Gary rolled his eyes at her last comment which I only caught the tail end of, something about his wife's cocktail party Barbra had not been invited to. I don't really blame Gary's wife. No one wants a Karen at their cocktail party, especially not an neo-feminist--at least not one like Barbra.

I sat patiently watching the interchange until Gary noticed I was staring and then he greeted me with his typical rousing banter. "How's our favorite hermit today? Let's skip the review bullshit. You're doing just fine, my boy. Listen, I just got your email with the latest piece. This will draw a lot of sales, Kenj. The way the markets have been booming ever since that orange-faced loudmouth got elected... I'm surprised the Tribune is the only one reporting on it. You'd think the entire country would be celebrating such a high economy."

I smiled, not sure what to say. It wasn't like I was the one who caused the economy to swing upward. I didn't even pay attention to the markets really, though I had been for the past few months as I watched a particularly sneaky trader. I thought I had a lead on some insider trading that was going on, but it turned out I had been wrong. Still the information I gathered helped me with the story for about the markets rising and that made Gary happy. A happy boss is a good thing.

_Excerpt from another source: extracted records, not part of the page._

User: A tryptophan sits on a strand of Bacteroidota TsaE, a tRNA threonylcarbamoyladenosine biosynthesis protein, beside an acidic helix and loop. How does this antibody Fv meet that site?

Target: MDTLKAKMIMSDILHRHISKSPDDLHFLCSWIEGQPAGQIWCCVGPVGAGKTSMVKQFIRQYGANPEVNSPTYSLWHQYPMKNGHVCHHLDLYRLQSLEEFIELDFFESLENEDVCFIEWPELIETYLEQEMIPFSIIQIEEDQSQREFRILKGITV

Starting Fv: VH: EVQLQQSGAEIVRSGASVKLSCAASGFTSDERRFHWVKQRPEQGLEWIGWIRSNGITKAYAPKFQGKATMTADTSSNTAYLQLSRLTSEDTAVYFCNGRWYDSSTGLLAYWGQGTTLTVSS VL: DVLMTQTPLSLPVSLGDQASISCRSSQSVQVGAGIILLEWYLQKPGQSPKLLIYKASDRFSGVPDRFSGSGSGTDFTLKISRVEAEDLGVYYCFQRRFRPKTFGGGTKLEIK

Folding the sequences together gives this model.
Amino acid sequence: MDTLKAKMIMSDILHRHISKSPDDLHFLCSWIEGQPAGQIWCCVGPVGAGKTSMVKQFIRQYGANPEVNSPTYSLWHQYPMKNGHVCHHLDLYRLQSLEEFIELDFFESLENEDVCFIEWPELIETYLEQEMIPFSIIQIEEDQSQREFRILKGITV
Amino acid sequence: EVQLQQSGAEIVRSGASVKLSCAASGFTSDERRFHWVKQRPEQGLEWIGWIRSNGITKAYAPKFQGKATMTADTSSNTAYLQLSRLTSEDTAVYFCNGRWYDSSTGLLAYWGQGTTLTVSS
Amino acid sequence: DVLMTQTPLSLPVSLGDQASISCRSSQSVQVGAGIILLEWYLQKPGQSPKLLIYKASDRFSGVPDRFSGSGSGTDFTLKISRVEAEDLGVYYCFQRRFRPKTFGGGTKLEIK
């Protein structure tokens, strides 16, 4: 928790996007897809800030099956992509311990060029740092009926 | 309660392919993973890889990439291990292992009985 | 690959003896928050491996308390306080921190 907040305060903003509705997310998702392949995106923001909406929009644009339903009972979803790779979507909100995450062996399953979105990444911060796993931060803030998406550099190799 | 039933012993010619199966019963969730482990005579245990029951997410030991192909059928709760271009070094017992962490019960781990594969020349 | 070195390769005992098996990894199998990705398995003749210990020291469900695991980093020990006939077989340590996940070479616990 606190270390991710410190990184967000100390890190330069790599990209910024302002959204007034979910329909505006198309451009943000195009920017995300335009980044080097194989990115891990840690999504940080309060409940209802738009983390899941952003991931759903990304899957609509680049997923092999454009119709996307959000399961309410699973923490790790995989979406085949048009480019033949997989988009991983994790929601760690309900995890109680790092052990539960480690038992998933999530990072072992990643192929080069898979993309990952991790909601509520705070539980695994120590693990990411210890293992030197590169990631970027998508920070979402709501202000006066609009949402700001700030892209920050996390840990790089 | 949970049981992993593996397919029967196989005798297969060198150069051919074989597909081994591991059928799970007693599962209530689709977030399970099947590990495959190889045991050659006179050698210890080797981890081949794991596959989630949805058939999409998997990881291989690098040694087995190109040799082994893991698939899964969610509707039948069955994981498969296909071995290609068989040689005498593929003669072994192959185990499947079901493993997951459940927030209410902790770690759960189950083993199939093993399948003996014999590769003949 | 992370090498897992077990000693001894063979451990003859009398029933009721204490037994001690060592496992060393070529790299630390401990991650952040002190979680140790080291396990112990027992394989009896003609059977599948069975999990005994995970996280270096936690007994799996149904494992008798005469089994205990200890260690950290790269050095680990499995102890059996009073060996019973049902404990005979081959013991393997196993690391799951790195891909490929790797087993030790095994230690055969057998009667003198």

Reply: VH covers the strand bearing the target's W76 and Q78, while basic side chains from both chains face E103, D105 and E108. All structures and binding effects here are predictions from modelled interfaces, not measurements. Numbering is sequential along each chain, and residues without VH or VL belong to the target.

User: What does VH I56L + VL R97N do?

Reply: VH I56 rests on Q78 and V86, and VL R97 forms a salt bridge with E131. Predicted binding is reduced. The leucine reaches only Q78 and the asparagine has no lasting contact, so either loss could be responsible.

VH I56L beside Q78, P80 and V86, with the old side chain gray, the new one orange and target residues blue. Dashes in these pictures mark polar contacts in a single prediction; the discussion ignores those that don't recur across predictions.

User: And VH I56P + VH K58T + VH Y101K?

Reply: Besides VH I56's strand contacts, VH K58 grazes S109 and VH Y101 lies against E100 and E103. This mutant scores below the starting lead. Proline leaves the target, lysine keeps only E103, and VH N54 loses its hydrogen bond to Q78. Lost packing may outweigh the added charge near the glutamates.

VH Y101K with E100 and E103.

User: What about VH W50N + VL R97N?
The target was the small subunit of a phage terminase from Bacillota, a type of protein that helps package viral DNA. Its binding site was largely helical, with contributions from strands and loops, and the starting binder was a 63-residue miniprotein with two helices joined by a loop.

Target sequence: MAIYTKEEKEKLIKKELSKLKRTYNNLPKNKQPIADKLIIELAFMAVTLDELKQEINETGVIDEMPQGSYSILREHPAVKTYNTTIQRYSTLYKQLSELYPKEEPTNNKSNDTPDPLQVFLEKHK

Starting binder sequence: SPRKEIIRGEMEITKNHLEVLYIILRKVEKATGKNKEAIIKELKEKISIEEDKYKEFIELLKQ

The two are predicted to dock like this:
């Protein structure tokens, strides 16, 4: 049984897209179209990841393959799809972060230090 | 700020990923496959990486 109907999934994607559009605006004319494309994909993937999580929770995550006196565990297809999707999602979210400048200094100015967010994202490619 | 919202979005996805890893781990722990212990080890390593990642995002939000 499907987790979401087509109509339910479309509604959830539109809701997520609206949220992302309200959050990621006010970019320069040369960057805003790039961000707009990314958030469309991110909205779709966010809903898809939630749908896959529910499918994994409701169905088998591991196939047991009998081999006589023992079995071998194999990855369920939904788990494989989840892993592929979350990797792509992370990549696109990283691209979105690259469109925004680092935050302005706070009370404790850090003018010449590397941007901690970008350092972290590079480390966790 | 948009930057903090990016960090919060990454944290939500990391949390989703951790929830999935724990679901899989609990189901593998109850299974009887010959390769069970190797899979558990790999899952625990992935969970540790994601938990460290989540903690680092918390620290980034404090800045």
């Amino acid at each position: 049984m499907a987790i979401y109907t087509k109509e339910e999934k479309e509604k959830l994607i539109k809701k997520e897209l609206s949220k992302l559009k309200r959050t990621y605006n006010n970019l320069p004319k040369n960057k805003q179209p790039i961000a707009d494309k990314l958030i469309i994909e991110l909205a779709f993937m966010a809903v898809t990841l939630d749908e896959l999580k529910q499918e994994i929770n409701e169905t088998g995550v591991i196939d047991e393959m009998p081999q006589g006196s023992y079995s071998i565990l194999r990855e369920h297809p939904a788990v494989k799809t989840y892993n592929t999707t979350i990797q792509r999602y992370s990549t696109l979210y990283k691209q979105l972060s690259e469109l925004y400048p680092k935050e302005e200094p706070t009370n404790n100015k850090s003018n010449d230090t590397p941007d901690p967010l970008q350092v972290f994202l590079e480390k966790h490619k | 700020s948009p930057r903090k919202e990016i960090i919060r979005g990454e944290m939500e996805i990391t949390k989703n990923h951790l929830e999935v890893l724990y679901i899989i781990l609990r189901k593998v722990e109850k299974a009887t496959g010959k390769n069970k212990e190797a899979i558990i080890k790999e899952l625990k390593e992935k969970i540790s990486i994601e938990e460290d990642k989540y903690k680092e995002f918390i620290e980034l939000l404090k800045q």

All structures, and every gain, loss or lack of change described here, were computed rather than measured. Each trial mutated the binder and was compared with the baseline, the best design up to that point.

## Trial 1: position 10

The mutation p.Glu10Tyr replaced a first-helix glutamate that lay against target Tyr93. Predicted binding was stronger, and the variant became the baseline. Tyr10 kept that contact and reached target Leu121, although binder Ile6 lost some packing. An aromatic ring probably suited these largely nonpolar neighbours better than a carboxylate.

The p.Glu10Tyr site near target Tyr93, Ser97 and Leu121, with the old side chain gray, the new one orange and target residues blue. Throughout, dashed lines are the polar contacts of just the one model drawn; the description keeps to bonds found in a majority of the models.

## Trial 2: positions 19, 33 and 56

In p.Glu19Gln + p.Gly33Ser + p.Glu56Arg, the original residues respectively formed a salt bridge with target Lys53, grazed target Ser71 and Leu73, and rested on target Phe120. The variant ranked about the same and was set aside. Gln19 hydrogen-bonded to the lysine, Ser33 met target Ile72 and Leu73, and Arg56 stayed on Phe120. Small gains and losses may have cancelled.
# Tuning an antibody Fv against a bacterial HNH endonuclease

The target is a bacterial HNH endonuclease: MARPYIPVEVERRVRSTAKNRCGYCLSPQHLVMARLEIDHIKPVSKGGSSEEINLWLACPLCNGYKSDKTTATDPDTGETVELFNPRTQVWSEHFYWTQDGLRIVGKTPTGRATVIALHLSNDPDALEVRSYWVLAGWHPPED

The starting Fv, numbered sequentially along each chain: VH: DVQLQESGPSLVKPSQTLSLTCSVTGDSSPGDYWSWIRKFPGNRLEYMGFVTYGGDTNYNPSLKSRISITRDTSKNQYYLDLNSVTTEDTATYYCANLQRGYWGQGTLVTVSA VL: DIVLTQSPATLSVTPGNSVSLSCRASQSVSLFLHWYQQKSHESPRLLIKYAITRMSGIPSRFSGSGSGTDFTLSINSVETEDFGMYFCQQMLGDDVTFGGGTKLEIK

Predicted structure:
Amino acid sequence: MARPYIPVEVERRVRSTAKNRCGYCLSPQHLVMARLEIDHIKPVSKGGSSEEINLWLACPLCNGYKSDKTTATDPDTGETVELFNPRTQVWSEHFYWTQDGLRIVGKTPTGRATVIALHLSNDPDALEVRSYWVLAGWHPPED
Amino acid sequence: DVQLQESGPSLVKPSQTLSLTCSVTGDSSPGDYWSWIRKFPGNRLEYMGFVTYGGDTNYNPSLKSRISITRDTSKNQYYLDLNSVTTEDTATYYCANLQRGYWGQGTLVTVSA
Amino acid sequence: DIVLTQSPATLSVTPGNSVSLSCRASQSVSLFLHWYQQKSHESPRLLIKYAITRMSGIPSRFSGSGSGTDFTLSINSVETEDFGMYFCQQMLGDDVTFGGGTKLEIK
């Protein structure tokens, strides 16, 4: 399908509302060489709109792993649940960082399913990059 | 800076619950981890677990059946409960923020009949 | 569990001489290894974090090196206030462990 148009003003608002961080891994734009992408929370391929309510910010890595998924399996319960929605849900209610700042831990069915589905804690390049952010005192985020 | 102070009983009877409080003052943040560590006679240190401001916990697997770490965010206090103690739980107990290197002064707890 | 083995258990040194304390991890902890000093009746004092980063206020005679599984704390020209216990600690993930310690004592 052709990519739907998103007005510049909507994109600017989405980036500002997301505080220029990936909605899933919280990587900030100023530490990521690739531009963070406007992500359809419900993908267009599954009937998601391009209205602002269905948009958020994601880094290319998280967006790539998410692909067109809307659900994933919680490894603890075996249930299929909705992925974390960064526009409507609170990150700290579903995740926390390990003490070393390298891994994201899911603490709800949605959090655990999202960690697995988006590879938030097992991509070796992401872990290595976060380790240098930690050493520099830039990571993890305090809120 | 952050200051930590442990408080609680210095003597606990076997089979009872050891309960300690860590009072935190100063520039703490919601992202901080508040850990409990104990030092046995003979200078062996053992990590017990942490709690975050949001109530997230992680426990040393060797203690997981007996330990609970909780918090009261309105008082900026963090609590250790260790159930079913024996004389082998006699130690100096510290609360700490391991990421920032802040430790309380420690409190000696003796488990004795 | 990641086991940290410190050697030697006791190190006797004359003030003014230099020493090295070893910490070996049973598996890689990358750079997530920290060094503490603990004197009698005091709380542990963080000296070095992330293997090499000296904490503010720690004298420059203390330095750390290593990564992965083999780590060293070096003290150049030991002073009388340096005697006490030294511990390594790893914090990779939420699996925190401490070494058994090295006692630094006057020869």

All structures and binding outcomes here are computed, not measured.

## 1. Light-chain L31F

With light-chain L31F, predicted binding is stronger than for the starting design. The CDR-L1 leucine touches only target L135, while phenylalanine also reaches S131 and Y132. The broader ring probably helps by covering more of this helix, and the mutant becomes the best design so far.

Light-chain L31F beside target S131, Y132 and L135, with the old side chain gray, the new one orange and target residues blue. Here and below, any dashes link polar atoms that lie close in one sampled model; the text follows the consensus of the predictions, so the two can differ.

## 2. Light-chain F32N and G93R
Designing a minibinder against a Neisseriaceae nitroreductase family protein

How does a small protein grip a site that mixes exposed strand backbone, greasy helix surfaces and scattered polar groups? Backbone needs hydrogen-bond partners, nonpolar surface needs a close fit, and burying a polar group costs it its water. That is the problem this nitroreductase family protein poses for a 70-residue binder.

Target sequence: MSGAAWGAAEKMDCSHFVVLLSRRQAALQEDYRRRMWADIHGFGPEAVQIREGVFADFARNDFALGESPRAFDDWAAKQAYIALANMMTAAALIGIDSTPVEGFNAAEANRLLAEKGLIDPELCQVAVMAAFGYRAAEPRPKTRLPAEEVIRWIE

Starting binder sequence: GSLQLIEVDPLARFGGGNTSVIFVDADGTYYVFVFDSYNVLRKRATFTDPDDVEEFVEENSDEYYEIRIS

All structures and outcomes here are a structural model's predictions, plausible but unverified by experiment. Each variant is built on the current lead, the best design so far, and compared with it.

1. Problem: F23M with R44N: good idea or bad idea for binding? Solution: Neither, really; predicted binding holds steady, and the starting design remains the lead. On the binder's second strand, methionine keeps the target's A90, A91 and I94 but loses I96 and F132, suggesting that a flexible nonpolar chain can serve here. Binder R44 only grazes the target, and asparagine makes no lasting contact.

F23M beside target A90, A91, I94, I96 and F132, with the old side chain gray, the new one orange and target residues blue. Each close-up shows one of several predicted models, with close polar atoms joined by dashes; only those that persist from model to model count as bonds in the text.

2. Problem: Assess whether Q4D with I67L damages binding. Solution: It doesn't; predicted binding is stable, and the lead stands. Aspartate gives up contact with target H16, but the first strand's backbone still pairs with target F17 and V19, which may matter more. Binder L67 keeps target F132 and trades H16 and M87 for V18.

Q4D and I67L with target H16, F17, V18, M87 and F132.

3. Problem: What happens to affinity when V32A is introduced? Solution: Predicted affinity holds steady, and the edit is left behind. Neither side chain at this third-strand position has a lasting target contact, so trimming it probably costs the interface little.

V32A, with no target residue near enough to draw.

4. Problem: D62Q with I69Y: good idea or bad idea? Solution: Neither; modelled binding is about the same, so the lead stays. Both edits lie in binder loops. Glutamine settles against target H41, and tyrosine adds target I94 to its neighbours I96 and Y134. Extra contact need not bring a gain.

"How about something completely new? Something you've never done before?"

Gary looked very enthusiastic about a possible new assignment for me, but I was always nervous. They knew any assignment I took on would have to be one I could safely research from the confines of my home, which could be accomplished with the help of field photographers and private investigators when needed. Still, I had always been, and probably always would be, passed over for the best assignments due to my agoraphobia and various social anxieties. Never mind the constant urges to wash my hands or use hand sanitizer. No, I never got the big ones.